By Eoin Callan in Washington
Published: August 6 2007 22:03 | Last updated: August 6 2007 22:03
The board of the International Monetary Fund is bitterly divided over proposed reforms to give more votes and influence to fast-growing economies such as China at the expense of European countries, according to people close to the board.
European members, led by France, Germany and the UK, are refusing to surrender power they have held since the fund was created after the second world war, senior IMF officials said.
The rift makes it more likely that Dominique Strauss-Kahn, the French candidate for managing director, will inherit an unreformed boardroom if he is appointed.
The split pits Europe against the US and middle-income nations over a host of competing internal proposals due to be agreed next month to give more say to advanced developing countries, such as India and Brazil, based on the size of their economies.
“What we hear from European colleagues [is] that they have the right of birth to run this institution indefinitely. This is very disappointing,” an executive director told a crunch board meeting last week.
London and Paris have rejected formulas for awarding votes that would pave the way for Beijing to overtake them in influence at the IMF and would strip Amsterdam and Brussels of their leading positions on the board, officials said.
“The UK, France and, to a lesser extent, Germany, have dug in their heels. Japan also fears being eclipsed by its Asian rivals,” a senior IMF official said.
The impasse could worsen the crisis of legitimacy for the IMF, as its structure and policies increasingly come under fire and emerging markets look elsewhere for credit.
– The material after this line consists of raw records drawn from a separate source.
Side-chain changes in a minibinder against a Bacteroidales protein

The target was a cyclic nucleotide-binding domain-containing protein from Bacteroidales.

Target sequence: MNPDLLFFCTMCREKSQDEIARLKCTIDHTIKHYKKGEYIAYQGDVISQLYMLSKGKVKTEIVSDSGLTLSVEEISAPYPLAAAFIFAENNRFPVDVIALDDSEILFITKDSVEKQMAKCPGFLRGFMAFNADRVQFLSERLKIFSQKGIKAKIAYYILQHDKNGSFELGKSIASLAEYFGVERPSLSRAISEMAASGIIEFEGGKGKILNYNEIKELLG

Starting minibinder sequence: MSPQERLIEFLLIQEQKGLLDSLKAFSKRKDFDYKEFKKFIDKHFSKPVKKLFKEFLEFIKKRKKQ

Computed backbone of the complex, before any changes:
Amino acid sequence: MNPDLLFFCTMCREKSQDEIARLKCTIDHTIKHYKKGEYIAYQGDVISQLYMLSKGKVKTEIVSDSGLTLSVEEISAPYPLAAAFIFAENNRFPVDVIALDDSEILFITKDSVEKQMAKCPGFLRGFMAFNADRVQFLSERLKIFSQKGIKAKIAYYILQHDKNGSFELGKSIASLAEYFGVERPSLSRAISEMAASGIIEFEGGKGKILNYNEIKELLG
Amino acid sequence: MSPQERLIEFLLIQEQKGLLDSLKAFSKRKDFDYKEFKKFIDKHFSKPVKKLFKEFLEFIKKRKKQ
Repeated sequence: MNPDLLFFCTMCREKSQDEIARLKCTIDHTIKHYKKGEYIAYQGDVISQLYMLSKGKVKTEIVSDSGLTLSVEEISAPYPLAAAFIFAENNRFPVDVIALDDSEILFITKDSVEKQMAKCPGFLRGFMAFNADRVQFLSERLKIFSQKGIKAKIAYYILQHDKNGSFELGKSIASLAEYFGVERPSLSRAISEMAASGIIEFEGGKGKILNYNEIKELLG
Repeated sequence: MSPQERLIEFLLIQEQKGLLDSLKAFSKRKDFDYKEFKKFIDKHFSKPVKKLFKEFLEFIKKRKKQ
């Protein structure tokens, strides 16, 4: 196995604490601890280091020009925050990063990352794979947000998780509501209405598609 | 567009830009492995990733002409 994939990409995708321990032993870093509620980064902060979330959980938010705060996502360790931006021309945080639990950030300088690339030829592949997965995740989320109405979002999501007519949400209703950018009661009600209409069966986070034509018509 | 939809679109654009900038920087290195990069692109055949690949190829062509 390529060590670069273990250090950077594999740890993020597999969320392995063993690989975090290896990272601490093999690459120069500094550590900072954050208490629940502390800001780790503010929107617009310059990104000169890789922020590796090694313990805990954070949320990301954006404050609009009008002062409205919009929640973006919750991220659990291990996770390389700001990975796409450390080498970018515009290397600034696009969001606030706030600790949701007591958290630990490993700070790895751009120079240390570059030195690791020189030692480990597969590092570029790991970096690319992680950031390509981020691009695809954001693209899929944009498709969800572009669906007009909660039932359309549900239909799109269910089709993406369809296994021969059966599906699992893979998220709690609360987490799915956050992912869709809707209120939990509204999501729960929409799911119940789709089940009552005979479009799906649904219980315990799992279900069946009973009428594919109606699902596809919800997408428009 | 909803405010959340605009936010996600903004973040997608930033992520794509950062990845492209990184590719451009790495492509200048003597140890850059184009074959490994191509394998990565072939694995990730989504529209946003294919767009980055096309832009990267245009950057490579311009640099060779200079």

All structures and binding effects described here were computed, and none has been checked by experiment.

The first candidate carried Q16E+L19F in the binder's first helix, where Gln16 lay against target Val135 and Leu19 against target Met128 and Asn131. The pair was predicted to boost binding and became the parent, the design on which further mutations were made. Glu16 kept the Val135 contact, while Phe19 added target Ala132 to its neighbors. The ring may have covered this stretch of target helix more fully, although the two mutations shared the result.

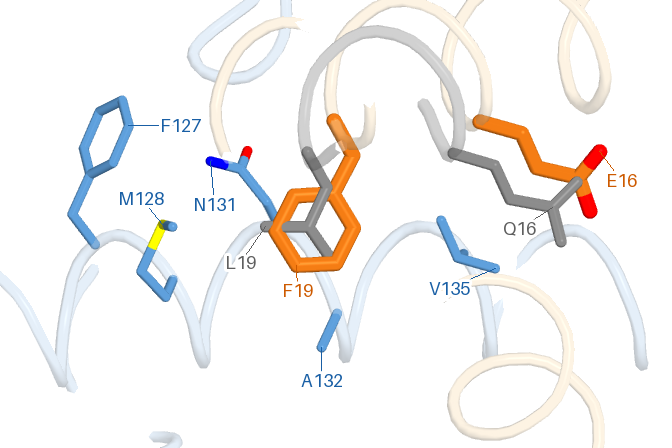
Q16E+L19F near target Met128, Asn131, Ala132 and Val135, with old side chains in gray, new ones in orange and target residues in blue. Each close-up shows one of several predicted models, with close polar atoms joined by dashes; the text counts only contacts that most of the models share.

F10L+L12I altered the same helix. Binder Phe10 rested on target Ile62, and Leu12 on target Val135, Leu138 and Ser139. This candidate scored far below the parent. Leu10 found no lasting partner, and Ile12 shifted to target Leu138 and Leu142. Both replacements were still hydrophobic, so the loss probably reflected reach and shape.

Outstanding credit fell to $20bn (€14.5bn, £9.8bn) last year from about $100bn in 2003, a drop critics say reflects distrust of the fund.
Rodrigo Rato has pledged to advance voting reforms demanded at a pivotal summit last year before he steps down as managing director in October, but needs 85 per cent support. The fund plans at least one more board meeting before its annual meeting in the autumn.
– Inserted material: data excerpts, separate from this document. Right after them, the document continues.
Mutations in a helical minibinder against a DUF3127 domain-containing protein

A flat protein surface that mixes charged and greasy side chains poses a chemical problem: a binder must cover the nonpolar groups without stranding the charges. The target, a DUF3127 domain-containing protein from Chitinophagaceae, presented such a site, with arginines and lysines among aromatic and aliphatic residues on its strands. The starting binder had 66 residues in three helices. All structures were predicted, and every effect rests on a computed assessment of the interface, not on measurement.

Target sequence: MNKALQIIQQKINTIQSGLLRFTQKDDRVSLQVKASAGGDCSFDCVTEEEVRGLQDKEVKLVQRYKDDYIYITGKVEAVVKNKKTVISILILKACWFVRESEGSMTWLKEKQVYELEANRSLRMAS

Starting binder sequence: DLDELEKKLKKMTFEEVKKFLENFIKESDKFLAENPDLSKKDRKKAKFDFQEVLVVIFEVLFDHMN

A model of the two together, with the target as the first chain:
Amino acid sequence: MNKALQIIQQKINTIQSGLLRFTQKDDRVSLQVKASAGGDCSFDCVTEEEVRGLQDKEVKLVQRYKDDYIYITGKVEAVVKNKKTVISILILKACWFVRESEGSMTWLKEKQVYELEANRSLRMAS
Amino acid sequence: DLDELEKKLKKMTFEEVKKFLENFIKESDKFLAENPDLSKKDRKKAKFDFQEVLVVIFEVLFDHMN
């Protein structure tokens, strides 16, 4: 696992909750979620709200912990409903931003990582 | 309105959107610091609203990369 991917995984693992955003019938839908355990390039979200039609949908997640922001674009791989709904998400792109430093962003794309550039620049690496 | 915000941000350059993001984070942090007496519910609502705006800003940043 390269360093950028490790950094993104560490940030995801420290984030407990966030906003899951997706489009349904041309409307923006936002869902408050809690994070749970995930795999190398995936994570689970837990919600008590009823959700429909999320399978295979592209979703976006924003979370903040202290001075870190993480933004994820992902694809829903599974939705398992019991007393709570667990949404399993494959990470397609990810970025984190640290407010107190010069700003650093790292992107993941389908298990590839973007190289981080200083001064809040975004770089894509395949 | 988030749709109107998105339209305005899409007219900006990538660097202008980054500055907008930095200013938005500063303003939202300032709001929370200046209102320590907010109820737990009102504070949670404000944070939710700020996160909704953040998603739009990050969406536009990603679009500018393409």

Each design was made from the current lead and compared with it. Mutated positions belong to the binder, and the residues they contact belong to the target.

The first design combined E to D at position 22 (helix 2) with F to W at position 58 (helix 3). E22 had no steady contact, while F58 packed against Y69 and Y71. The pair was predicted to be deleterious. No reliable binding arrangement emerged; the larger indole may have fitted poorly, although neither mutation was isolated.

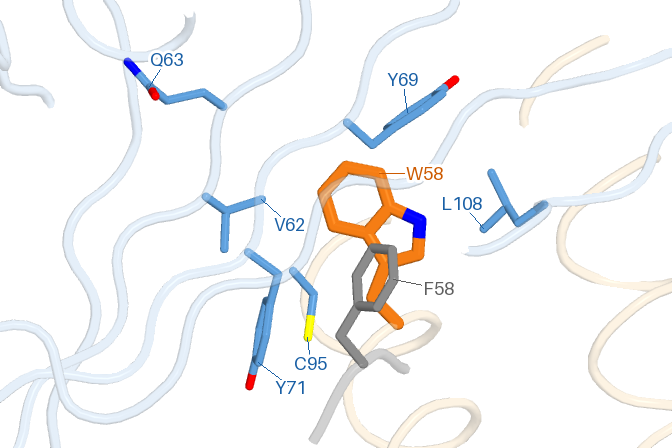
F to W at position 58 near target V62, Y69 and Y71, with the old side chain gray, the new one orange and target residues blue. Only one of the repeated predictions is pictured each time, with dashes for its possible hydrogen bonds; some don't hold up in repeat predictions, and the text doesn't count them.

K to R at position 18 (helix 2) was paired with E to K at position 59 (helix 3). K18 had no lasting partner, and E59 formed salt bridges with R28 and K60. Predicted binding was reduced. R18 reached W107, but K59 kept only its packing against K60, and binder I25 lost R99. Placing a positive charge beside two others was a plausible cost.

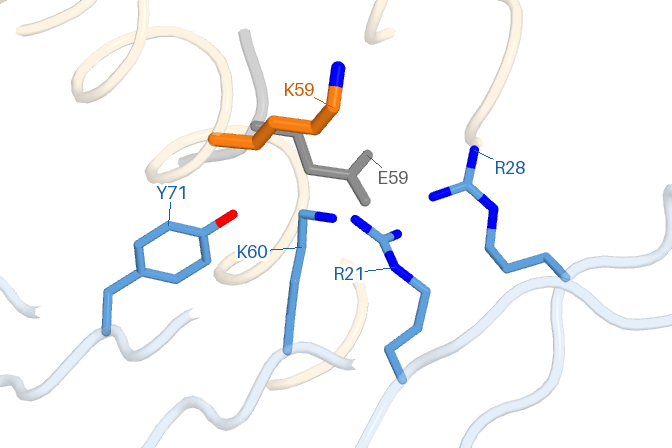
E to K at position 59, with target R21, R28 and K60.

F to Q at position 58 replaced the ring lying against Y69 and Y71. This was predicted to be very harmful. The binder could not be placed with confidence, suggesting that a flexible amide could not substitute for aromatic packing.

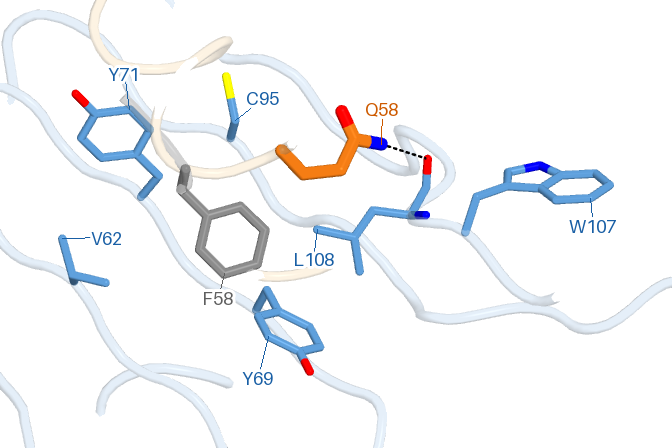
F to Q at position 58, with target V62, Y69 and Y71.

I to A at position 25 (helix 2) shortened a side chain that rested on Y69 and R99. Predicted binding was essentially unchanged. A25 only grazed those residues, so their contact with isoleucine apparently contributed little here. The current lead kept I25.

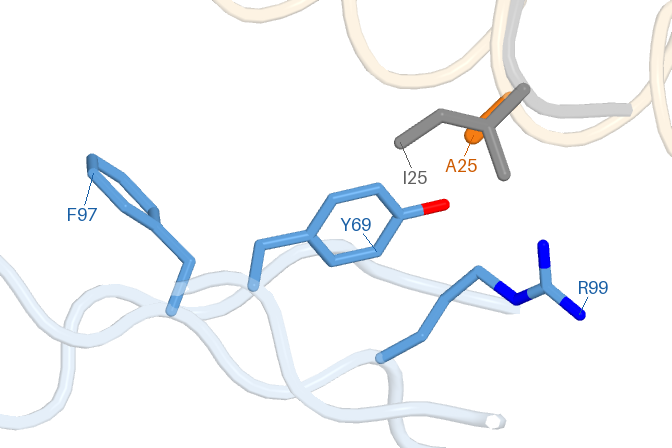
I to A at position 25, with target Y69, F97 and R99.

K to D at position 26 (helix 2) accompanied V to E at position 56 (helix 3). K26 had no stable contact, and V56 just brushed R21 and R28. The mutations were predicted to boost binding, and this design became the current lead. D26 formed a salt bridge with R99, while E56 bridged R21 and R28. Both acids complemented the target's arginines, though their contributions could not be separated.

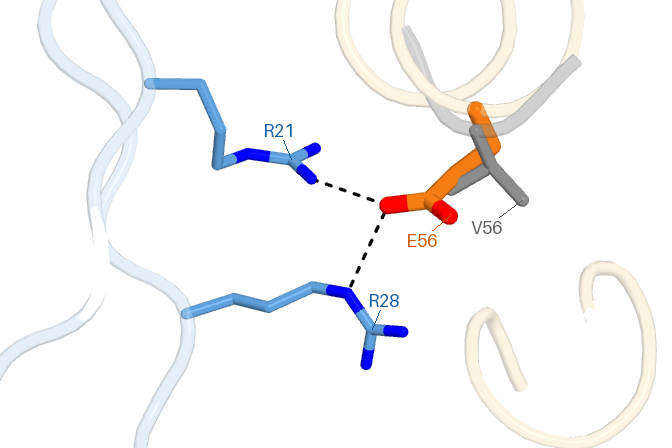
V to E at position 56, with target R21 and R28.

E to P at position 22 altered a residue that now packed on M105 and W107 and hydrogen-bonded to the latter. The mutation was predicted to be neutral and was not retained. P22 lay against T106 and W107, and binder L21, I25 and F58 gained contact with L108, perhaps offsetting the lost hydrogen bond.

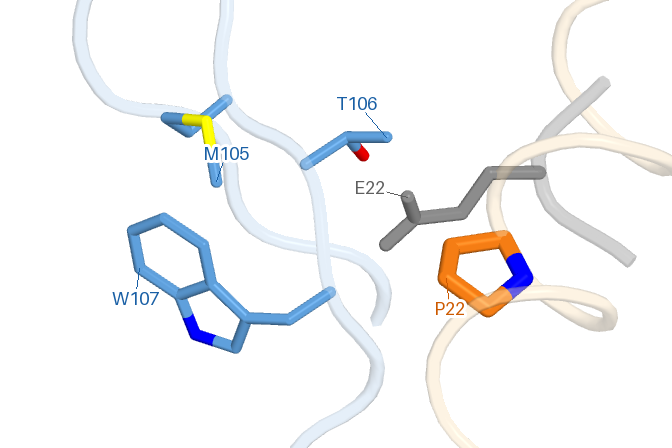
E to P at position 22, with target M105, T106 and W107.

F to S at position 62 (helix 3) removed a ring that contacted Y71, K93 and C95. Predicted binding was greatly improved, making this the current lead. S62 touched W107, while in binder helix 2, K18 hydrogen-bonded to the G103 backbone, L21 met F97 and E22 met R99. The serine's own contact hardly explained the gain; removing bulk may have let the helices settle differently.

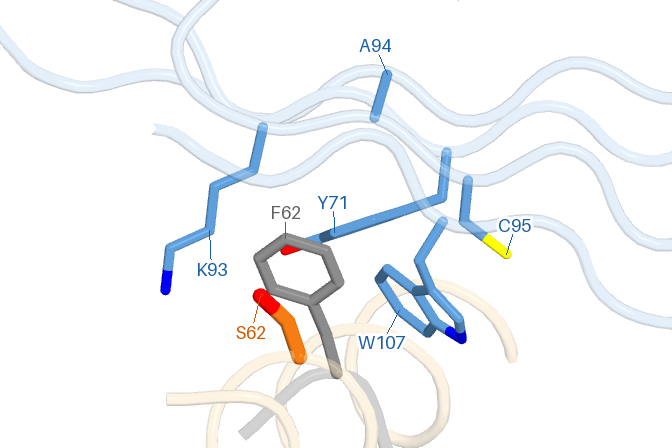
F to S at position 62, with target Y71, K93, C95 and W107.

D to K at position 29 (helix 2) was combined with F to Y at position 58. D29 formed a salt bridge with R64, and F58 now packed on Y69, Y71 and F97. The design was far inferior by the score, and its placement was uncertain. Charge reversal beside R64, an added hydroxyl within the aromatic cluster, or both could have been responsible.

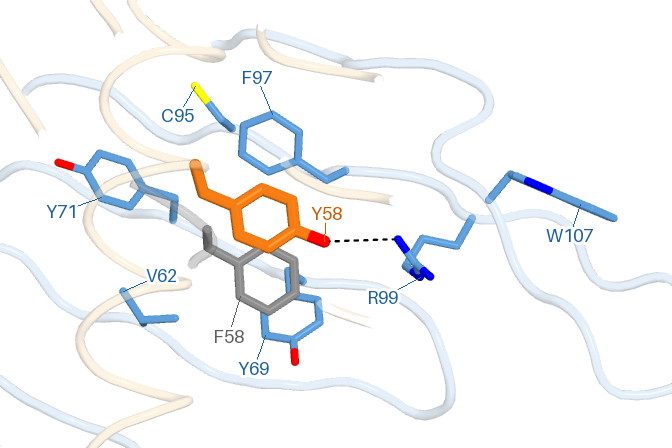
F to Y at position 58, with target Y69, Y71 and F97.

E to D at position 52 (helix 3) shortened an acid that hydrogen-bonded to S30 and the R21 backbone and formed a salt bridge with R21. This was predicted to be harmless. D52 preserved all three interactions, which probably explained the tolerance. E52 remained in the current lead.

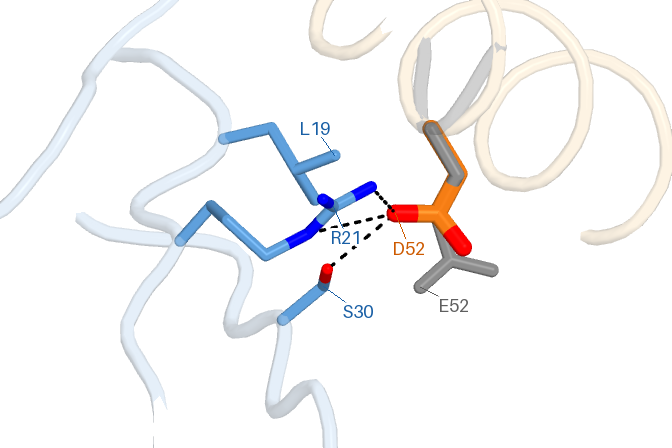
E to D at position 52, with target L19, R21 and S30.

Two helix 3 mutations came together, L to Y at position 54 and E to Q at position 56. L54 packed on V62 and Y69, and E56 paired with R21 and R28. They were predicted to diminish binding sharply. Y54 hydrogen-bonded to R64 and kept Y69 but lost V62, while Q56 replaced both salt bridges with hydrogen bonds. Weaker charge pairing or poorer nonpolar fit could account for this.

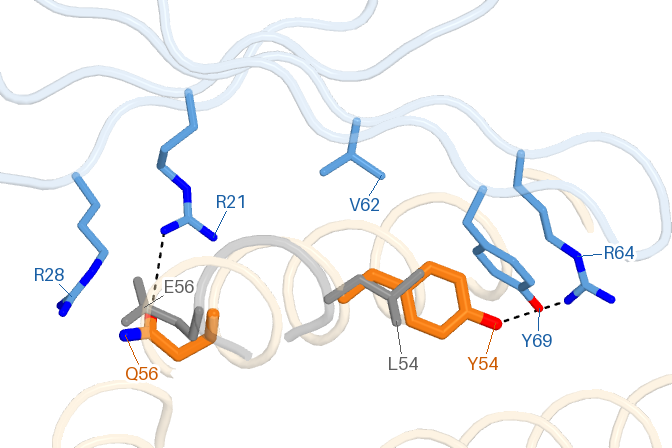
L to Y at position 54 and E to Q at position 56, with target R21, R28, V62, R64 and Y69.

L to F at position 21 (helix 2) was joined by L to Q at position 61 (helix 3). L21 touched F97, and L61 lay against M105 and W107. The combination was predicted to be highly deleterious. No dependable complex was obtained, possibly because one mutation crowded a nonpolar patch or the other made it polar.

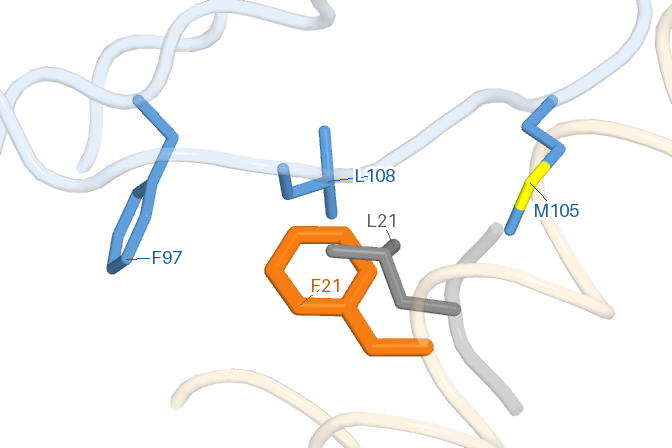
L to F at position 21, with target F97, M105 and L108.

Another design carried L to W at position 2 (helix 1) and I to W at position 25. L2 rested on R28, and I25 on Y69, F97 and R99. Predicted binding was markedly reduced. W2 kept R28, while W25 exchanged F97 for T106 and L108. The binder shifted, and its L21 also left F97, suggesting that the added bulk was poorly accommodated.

“Rato doesn’t have the votes,” said a person close to the board.
Allies of Mr Strauss-Kahn say the veteran French politician has the diplomatic skills to broker a rapprochement. But there is some hostility to his candidacy.
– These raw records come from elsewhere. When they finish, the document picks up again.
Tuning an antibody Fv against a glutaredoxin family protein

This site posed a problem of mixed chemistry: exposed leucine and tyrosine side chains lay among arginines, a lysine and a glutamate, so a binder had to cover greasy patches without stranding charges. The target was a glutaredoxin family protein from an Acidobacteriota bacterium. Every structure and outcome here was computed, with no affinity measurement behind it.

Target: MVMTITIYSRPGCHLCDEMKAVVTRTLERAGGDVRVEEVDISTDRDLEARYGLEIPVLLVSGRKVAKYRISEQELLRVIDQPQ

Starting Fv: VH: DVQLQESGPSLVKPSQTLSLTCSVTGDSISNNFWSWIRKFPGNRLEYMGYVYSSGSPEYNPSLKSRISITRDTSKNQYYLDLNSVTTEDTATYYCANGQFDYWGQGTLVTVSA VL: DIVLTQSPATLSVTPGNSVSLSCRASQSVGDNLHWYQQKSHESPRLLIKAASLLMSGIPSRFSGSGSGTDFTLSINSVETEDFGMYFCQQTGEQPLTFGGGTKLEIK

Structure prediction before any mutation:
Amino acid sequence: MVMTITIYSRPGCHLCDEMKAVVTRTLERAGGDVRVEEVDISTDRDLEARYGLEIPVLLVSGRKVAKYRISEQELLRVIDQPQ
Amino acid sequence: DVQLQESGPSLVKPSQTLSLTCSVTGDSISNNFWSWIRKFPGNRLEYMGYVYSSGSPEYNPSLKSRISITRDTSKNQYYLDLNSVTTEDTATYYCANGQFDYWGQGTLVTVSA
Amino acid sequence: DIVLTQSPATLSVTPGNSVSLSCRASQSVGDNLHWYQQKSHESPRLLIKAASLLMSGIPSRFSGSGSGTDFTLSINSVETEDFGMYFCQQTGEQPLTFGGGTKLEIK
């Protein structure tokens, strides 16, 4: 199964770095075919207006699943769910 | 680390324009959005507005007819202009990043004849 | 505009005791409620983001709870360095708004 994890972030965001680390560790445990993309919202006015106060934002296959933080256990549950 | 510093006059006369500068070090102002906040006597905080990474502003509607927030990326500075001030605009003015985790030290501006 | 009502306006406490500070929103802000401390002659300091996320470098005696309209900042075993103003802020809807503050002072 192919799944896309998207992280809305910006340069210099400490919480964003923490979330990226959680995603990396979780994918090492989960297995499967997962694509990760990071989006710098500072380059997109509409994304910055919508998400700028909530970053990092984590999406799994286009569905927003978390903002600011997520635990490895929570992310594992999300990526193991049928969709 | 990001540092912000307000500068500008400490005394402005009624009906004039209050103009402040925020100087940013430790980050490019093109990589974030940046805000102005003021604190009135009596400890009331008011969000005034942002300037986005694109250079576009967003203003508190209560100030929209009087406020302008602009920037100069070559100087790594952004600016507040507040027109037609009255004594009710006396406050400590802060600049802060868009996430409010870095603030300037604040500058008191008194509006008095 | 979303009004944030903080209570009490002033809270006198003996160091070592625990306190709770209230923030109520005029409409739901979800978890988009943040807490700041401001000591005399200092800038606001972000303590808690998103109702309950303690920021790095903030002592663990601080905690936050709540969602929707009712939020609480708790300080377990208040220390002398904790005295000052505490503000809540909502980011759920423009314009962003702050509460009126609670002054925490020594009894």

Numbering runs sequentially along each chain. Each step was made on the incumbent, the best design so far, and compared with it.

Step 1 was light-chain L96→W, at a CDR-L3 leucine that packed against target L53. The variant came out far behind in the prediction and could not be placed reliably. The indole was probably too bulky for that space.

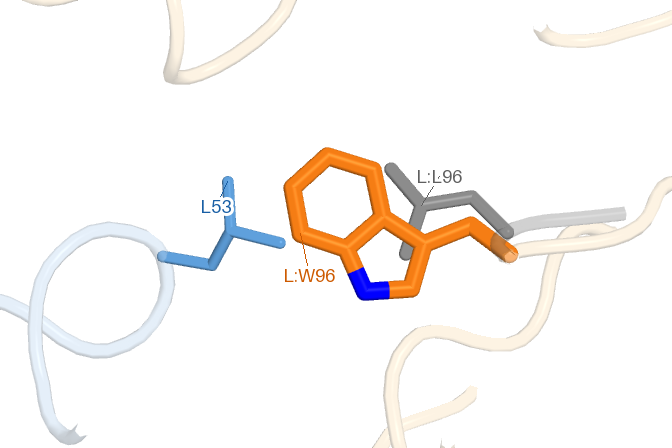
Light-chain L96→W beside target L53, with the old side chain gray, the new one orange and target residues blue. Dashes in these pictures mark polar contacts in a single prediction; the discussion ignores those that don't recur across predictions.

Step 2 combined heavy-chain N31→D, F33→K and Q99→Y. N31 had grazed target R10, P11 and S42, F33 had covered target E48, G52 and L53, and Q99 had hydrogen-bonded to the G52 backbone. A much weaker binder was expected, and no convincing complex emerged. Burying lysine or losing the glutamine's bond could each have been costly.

Europe is proposing that the amount of available votes be increased by 6 per cent and the extra votes shared among under-represented countries, meaning its current total of votes would not be reduced.
The US is “annoyed with the Europeans’ intransigence”, a person familiar with the negotiations said, and is urging a quick compromise along the lines proposed by Canada that would see more votes go to the four most under-represented nations: China, Mexico, South Korea and Turkey.
Washington has strong alliances with Seoul, Ankara and Mexico City and a vested interest in Beijing becoming more engaged. It wants the IMF to pressure China into changing its currency policy.